Records from a data source:
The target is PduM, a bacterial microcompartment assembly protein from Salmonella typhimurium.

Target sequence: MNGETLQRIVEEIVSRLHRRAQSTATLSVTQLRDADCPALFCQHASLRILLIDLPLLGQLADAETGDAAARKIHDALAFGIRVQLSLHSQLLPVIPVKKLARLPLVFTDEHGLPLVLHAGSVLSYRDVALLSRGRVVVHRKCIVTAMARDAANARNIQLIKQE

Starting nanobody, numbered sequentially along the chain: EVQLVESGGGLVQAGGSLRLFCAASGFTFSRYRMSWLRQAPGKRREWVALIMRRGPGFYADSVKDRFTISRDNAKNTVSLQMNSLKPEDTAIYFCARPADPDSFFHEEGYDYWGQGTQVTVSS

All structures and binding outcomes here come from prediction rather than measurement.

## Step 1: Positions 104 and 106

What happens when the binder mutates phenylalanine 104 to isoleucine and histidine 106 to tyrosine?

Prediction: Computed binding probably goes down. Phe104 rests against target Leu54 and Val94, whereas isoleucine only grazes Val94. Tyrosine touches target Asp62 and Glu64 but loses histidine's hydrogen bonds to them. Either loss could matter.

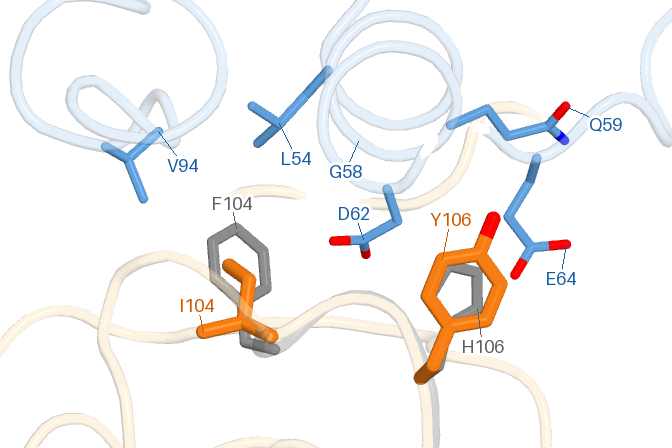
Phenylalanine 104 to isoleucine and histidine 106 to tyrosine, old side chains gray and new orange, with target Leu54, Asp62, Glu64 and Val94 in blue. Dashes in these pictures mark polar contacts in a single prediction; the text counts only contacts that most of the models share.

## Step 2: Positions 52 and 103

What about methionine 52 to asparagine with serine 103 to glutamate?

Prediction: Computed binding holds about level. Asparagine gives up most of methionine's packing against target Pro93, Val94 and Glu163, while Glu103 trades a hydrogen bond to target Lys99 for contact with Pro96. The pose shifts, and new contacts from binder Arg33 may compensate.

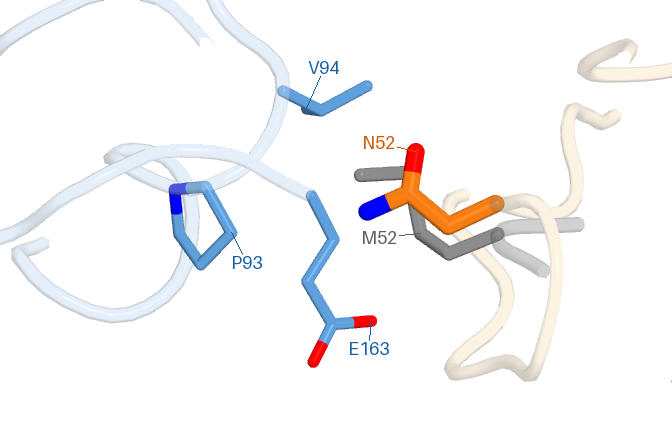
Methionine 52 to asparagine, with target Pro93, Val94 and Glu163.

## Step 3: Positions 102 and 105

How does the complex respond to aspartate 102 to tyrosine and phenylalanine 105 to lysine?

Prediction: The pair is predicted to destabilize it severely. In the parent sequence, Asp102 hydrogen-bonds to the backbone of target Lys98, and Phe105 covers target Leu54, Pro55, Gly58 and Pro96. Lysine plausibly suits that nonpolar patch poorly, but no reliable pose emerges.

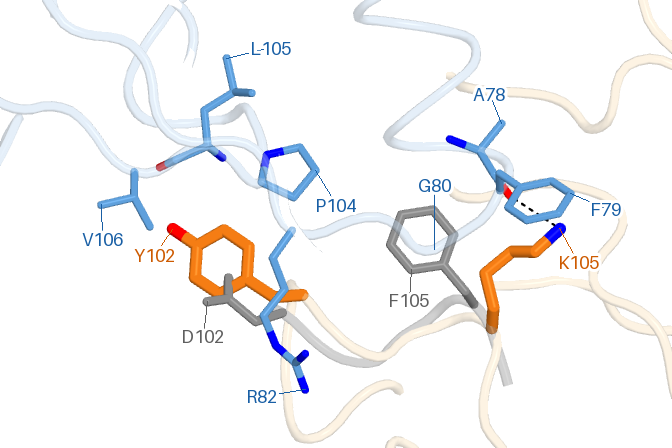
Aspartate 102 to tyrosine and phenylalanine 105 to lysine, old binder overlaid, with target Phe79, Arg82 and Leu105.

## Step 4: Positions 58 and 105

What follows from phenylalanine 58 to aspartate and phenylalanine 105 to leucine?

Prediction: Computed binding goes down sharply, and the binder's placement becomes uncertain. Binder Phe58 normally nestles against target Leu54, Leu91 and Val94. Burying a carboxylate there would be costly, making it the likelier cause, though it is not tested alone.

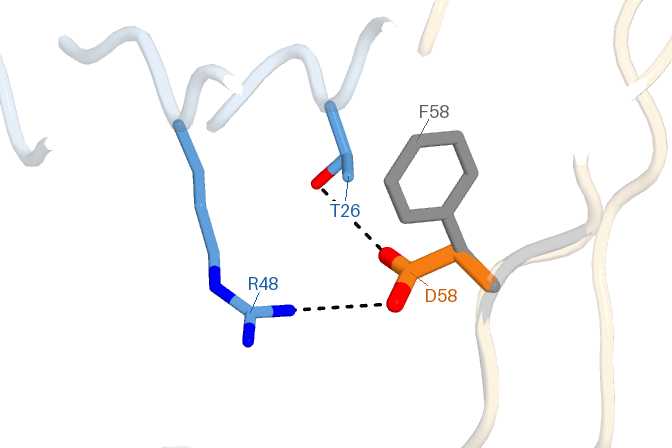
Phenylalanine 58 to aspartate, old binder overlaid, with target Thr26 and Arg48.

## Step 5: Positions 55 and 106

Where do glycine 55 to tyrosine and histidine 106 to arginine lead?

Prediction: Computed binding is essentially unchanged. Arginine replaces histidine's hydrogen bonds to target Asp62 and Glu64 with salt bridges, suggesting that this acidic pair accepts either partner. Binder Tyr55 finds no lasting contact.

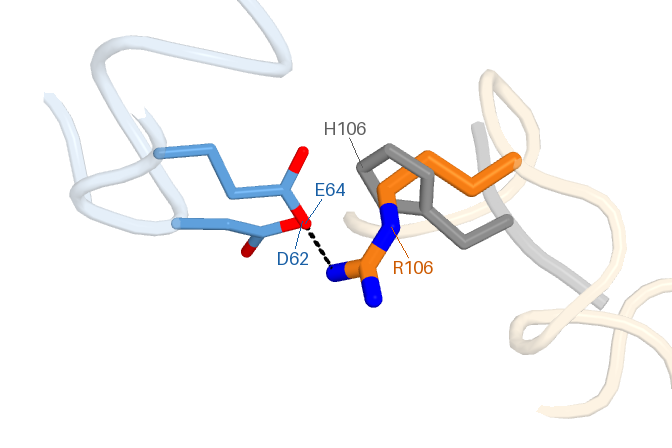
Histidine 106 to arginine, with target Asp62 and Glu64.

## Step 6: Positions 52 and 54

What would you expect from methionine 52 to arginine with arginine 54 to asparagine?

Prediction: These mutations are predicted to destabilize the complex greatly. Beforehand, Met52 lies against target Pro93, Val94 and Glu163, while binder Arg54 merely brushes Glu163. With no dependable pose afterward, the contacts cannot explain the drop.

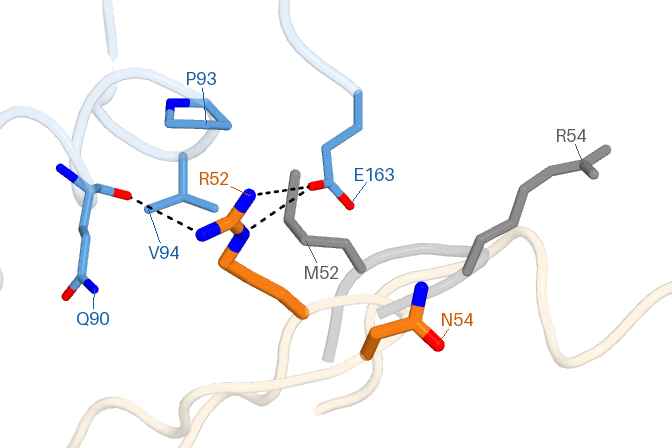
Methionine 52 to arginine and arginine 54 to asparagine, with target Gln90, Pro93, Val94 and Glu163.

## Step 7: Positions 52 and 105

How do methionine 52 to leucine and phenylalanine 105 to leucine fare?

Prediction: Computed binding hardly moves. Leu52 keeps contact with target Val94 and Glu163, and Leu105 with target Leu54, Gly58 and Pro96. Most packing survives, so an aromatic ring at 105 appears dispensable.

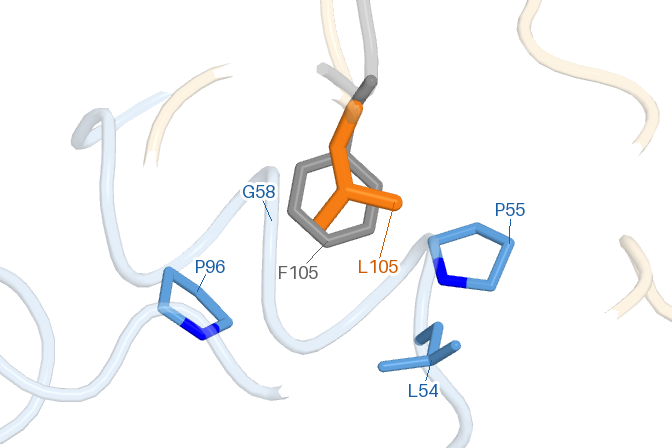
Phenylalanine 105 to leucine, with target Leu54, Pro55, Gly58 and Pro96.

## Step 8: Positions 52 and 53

EXERCISE REQUIREMENTS ::
Copy out only the lines above from the one with "What follows from" to the one with "Prediction: Computed binding goes", inclusive, exactly as they stand.

EXERCISE ANSWER ::
What follows from phenylalanine 58 to aspartate and phenylalanine 105 to leucine?

Prediction: Computed binding goes down sharply, and the binder's placement becomes uncertain. Binder Phe58 normally nestles against target Leu54, Leu91 and Val94. Burying a carboxylate there would be costly, making it the likelier cause, though it is not tested alone.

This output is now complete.